The absolute theory and virtual particles

As shown, from the considerations of the Division by Zero, there are numbers in the epsilon range that are greater than 0 but smaller than any real or natural number previously defined. These numbers perfectly represent the mass and energy of virtual particles. They only get a real share when they combine to form an infinite number of particles, e.g. at the mass of a particle of 0 (3), the mass of an infinite number of such particles would result in infinity * 0 (3) = 3. Mental and mental processes also work via virtual particles. Whereby the term particle is a bit strange, and you don't have to accept matter, but rather mind and soul. Accordingly, the absolute theory is also against a law of conservation of matter in contrast to the Conservation of mass. Matter can be dissolved into an infinite number of virtual particles and an infinite number of virtual particles can combine to form matter. So it is well defined.

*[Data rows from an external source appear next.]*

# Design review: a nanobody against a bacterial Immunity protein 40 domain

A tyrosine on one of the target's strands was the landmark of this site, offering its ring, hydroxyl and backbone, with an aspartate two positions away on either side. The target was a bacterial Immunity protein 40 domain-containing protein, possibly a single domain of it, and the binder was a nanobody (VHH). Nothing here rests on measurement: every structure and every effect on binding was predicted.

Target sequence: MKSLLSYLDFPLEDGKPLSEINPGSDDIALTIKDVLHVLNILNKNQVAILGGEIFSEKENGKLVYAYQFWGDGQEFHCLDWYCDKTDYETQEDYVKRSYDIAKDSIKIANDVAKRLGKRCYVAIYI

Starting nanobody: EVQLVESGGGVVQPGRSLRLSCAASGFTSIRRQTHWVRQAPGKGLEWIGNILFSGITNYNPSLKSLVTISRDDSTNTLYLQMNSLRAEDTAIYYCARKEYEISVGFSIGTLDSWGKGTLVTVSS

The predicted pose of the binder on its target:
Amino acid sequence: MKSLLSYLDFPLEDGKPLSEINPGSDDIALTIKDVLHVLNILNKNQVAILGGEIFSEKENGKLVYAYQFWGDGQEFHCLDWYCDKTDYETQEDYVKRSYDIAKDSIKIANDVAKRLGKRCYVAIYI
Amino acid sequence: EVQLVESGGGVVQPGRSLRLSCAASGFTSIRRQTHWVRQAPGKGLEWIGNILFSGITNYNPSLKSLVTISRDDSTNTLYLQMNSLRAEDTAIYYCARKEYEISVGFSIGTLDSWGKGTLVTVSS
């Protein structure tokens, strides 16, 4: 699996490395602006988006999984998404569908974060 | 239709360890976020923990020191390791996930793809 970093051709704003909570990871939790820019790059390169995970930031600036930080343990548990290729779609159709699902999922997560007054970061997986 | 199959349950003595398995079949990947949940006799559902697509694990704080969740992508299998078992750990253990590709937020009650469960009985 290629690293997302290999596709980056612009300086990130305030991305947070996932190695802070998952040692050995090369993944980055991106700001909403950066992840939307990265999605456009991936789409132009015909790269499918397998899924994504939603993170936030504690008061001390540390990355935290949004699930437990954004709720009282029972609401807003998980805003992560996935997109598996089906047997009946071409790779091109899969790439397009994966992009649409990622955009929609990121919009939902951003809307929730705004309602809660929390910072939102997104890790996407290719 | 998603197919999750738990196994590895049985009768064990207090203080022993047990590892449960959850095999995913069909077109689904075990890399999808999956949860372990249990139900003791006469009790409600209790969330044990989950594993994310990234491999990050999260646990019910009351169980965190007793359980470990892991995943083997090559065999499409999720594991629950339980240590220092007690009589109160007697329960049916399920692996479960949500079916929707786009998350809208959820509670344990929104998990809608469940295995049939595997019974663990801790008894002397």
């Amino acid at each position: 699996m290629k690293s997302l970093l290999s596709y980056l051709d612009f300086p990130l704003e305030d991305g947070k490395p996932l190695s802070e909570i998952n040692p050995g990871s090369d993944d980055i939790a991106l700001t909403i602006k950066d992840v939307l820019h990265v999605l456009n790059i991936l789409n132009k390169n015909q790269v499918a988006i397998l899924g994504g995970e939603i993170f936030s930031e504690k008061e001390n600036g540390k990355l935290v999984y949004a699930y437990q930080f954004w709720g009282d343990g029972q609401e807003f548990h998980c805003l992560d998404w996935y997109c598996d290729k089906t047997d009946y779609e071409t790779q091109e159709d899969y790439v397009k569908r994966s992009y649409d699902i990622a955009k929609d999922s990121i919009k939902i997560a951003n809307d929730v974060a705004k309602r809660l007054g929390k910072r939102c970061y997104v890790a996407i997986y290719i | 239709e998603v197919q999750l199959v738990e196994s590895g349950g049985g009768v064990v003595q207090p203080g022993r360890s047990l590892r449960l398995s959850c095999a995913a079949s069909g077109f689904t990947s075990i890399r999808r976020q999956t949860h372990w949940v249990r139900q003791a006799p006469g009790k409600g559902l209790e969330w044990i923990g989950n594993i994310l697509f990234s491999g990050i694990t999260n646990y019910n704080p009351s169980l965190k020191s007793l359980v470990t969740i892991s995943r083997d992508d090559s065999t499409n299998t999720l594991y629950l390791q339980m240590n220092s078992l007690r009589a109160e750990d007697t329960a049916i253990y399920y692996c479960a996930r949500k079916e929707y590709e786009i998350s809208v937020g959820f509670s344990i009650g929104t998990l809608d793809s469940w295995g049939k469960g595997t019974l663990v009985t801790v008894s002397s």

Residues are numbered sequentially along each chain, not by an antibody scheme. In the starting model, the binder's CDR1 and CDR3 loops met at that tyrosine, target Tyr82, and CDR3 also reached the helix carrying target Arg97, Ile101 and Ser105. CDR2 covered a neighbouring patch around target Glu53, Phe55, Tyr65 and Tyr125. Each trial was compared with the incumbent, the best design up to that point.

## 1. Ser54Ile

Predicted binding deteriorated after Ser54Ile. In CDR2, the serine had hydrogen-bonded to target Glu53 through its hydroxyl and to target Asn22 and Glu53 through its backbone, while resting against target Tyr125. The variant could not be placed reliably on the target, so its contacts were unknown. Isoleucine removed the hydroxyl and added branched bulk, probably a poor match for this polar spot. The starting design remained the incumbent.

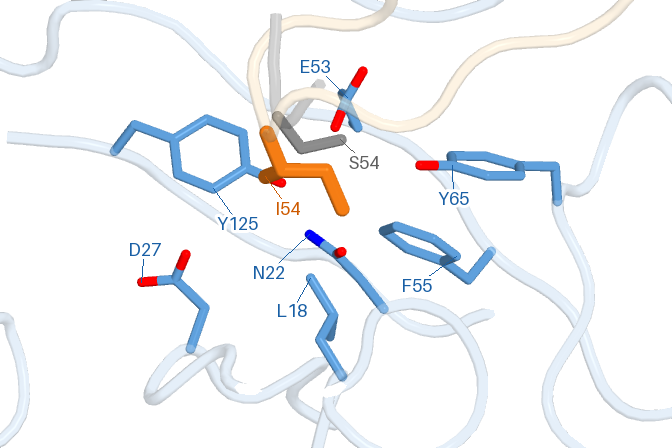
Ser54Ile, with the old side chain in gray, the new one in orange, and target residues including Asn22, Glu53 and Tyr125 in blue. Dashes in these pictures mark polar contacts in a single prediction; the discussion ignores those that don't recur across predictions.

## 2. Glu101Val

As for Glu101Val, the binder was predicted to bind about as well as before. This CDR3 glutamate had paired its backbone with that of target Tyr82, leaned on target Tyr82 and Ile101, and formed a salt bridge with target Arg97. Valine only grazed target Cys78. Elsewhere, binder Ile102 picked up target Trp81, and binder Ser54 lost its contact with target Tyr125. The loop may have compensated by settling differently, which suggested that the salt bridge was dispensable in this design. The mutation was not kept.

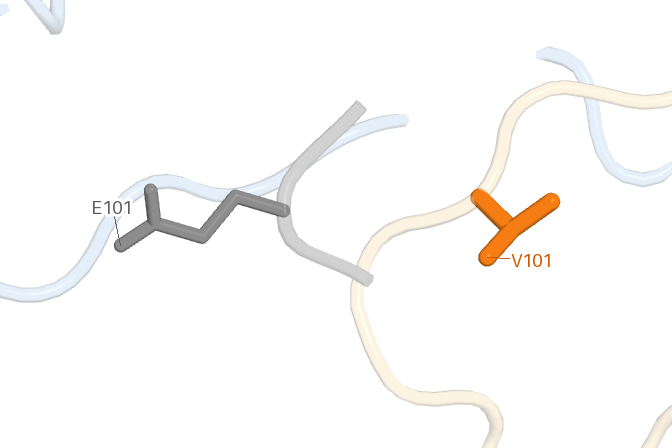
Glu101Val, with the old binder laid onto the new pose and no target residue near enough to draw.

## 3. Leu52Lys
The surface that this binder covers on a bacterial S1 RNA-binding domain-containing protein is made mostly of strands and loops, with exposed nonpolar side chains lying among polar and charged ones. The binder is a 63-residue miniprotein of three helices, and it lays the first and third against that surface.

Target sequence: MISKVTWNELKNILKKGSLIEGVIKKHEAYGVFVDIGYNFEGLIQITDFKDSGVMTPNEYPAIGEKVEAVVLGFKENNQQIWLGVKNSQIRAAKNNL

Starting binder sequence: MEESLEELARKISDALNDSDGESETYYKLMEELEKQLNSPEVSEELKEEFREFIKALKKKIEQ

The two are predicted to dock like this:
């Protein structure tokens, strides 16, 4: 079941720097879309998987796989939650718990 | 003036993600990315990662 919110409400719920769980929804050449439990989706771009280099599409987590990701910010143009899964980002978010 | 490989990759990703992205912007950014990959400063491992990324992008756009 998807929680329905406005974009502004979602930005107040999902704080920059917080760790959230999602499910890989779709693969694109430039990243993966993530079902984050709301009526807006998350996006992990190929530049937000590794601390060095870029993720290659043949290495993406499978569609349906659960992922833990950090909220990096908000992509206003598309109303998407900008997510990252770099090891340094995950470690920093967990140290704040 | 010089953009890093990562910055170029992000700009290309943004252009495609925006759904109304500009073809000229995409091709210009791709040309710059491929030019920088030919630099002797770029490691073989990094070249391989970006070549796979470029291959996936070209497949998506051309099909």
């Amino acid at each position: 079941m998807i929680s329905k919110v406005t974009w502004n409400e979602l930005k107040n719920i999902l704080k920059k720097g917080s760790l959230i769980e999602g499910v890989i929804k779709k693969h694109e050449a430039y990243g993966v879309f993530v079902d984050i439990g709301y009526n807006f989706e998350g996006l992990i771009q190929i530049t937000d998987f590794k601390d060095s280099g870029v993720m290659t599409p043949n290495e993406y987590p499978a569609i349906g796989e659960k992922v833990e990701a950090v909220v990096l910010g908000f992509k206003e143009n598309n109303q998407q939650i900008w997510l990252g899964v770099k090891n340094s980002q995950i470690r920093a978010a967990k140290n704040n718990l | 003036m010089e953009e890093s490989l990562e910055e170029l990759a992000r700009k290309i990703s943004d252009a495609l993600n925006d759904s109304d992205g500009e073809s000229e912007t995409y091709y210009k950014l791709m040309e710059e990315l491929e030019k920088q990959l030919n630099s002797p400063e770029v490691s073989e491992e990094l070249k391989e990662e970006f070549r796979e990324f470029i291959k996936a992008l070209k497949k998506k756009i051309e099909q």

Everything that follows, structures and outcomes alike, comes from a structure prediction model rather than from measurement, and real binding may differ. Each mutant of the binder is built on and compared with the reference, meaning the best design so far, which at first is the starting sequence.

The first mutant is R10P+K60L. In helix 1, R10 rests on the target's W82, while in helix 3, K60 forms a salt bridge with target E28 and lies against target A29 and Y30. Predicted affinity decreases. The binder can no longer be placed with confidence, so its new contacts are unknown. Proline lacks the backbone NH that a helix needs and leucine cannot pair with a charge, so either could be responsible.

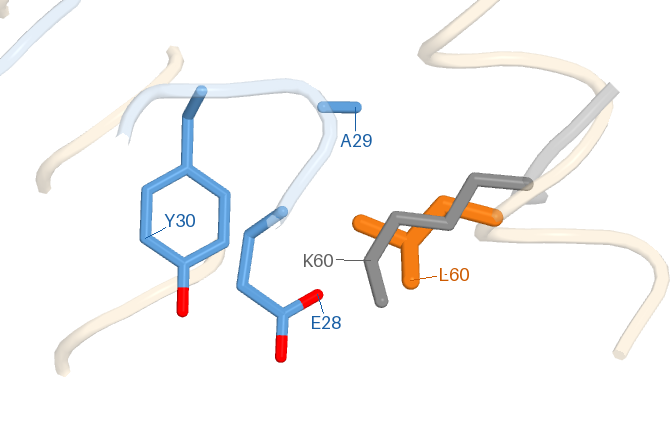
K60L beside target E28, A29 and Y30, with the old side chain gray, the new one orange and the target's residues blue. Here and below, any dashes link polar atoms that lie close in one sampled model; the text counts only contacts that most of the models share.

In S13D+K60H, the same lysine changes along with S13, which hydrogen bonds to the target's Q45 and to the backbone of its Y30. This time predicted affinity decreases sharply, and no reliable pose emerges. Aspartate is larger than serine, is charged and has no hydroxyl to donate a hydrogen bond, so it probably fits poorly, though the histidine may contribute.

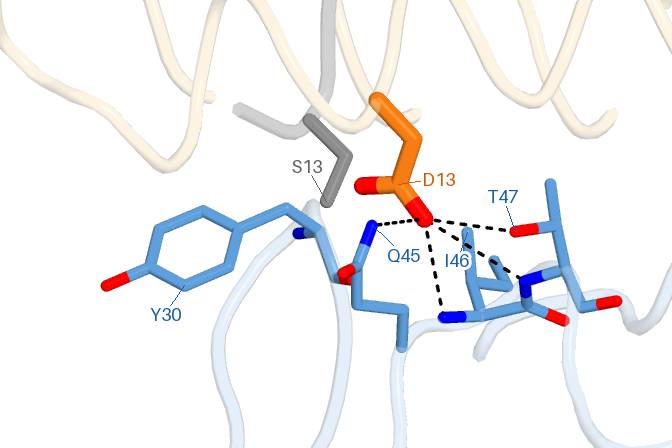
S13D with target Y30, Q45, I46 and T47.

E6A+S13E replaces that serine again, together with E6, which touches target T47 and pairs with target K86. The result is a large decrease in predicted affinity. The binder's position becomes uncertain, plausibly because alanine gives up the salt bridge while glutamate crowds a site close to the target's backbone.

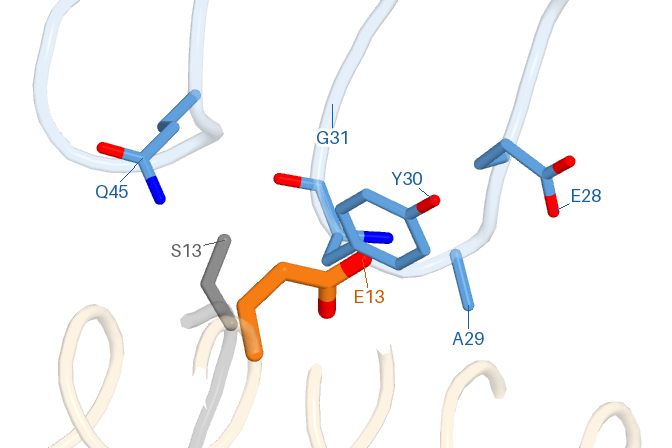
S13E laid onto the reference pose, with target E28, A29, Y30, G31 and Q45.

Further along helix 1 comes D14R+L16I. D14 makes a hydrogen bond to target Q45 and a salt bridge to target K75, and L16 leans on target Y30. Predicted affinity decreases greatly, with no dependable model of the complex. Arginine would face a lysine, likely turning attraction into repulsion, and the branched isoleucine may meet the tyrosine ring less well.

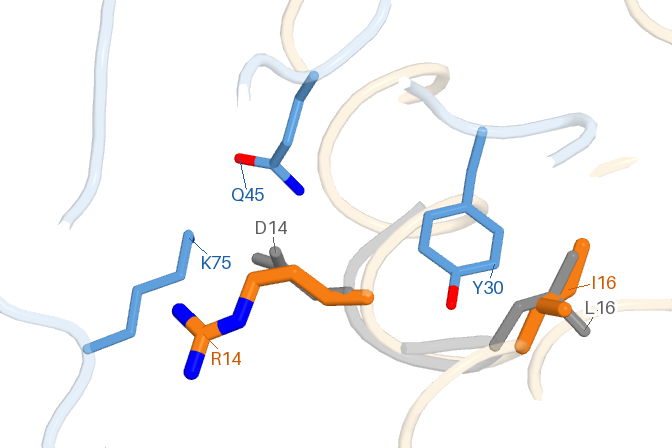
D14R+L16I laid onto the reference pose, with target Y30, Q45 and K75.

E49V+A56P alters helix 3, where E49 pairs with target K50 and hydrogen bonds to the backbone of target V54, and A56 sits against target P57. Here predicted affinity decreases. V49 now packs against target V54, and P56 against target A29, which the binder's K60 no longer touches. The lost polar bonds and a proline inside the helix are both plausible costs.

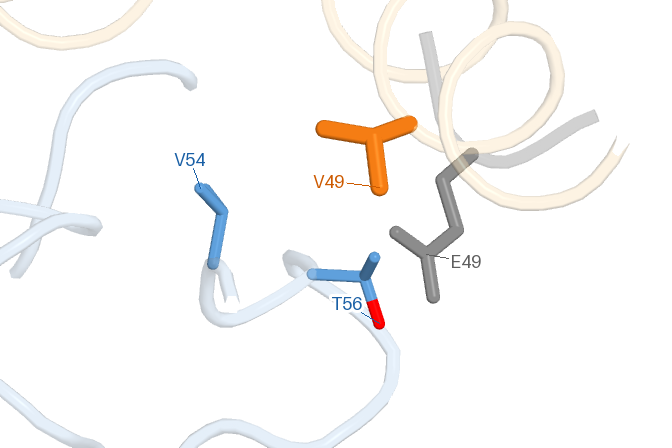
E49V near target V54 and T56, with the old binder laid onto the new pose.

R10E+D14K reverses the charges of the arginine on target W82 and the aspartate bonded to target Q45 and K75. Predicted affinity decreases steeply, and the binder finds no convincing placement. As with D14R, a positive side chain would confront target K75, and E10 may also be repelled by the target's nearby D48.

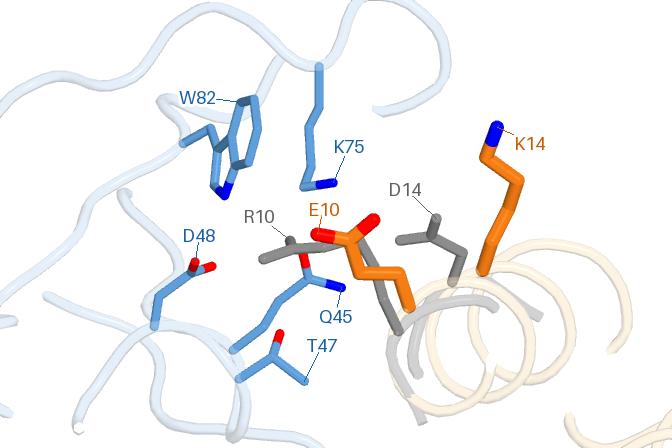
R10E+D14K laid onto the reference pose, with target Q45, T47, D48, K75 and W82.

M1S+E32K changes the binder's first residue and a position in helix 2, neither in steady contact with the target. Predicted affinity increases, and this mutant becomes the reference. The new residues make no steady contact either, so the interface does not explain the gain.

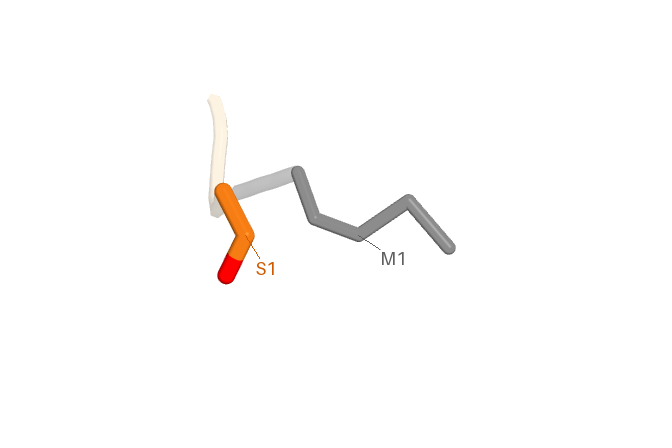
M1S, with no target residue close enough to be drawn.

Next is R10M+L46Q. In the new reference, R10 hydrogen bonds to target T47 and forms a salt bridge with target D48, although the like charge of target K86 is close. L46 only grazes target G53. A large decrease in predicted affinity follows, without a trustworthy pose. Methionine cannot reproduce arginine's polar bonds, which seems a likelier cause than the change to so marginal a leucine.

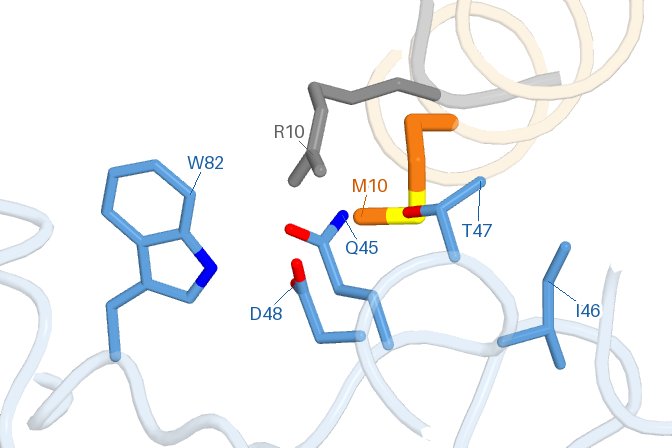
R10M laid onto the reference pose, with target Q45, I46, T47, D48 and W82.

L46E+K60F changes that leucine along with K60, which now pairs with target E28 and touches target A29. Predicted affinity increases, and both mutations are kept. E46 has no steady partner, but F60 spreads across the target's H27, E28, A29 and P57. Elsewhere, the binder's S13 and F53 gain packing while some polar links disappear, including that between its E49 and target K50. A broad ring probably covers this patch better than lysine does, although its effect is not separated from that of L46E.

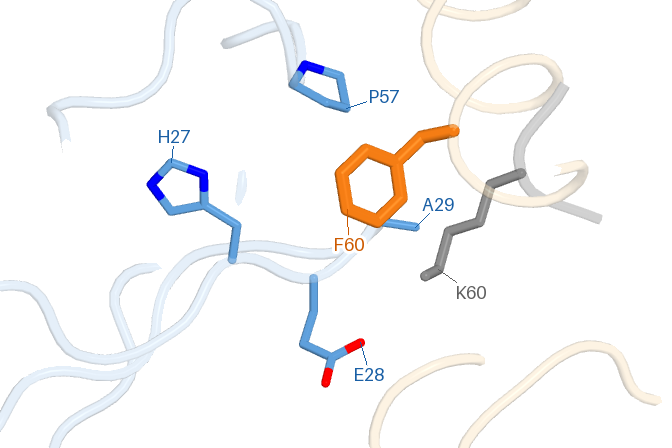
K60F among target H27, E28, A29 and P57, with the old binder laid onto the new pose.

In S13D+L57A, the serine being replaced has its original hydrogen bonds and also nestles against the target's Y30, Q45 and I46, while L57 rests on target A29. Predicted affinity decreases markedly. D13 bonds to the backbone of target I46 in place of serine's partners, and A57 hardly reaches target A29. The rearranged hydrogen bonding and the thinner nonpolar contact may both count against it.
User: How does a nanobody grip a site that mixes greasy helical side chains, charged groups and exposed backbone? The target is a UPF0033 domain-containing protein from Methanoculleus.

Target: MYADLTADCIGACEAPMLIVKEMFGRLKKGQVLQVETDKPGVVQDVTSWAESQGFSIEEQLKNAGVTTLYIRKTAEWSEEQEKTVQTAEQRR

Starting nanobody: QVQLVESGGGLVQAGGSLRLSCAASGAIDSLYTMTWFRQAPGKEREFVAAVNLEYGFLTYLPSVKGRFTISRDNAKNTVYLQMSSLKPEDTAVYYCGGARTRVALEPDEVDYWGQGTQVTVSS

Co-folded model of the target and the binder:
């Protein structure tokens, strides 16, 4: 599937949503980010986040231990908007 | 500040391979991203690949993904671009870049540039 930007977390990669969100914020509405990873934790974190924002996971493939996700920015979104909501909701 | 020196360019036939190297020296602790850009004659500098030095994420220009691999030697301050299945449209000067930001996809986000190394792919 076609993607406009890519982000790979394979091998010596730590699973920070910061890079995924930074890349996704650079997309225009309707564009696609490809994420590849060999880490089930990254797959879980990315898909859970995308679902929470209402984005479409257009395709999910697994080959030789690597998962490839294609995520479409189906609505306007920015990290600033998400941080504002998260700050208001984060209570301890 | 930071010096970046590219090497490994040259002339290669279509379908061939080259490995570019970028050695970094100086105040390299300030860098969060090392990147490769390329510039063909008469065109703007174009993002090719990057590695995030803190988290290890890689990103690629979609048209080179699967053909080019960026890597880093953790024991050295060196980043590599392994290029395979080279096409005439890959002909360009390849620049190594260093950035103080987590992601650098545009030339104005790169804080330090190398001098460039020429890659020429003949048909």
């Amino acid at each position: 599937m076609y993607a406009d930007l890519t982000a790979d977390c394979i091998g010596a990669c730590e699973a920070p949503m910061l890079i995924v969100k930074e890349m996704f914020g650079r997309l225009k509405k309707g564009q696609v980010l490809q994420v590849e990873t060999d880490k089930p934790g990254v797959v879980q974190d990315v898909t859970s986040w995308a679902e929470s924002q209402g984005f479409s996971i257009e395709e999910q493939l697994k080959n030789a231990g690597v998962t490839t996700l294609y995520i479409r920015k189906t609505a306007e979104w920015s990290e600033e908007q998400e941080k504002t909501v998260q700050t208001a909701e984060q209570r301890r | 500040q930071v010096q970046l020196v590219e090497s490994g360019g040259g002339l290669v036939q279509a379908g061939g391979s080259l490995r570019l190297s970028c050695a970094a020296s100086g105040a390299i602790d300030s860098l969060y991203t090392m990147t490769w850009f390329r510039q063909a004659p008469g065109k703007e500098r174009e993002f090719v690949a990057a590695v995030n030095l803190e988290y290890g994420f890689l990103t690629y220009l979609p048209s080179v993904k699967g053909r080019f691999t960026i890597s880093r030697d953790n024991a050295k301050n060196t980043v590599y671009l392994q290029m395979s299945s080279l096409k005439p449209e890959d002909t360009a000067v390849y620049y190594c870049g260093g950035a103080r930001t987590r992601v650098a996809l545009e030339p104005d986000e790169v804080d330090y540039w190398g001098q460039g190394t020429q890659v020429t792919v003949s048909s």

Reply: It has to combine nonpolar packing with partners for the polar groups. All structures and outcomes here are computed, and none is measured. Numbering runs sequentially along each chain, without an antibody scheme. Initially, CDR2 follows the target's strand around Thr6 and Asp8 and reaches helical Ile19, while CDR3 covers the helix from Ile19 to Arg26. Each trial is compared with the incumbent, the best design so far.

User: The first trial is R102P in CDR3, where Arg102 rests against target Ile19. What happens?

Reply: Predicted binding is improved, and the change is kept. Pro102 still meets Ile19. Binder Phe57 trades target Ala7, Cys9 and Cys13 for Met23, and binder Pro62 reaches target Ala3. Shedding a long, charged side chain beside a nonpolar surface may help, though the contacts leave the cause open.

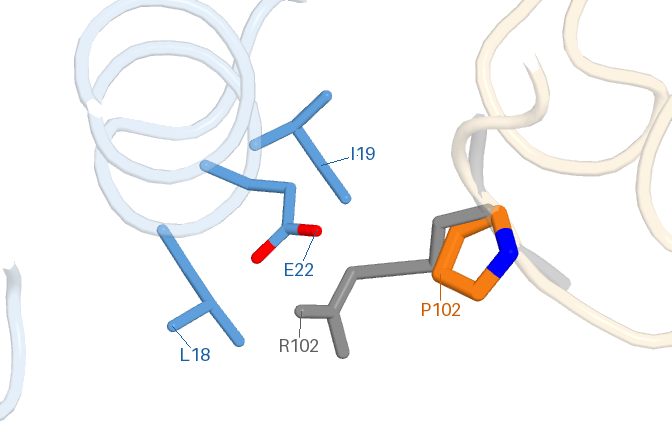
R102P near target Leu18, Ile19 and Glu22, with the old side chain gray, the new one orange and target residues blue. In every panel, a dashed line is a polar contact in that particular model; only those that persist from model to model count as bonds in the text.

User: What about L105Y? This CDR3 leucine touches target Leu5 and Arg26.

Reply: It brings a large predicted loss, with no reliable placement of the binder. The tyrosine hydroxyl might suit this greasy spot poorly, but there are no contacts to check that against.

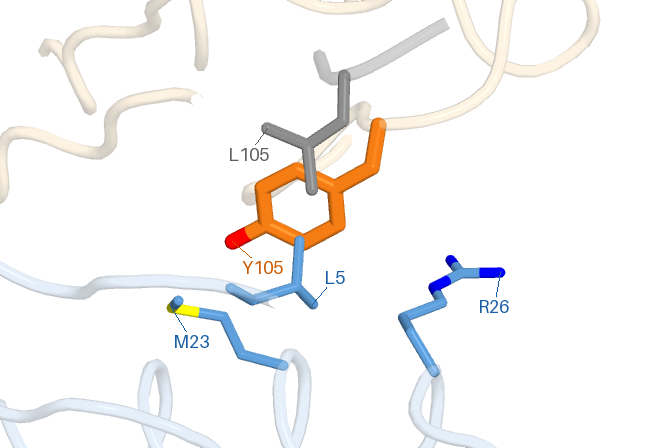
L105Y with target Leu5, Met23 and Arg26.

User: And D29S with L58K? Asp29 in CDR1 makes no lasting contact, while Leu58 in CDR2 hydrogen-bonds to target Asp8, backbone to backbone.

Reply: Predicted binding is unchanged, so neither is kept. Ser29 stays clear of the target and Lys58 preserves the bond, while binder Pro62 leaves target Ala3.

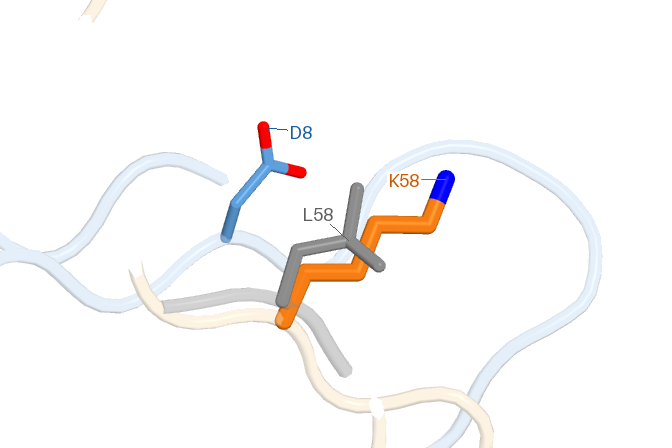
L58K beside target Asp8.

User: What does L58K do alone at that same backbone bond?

Virtual particles and tachyons

In contemporary physics it is frowned upon to speak of tachyons, particles that move at faster than light. These were originally required by string theory. From the point of view of absolute theory, there is no difference between tachyons and virtual particles. Virtual particles must also move at faster than light if they have no mass or a mass in the epsilon range around zero. This follows from the anti-proportionality of locomotion and mass. Both also have an energy in the epsilon range around zero, only when an infinite number of them come together can they take on real form.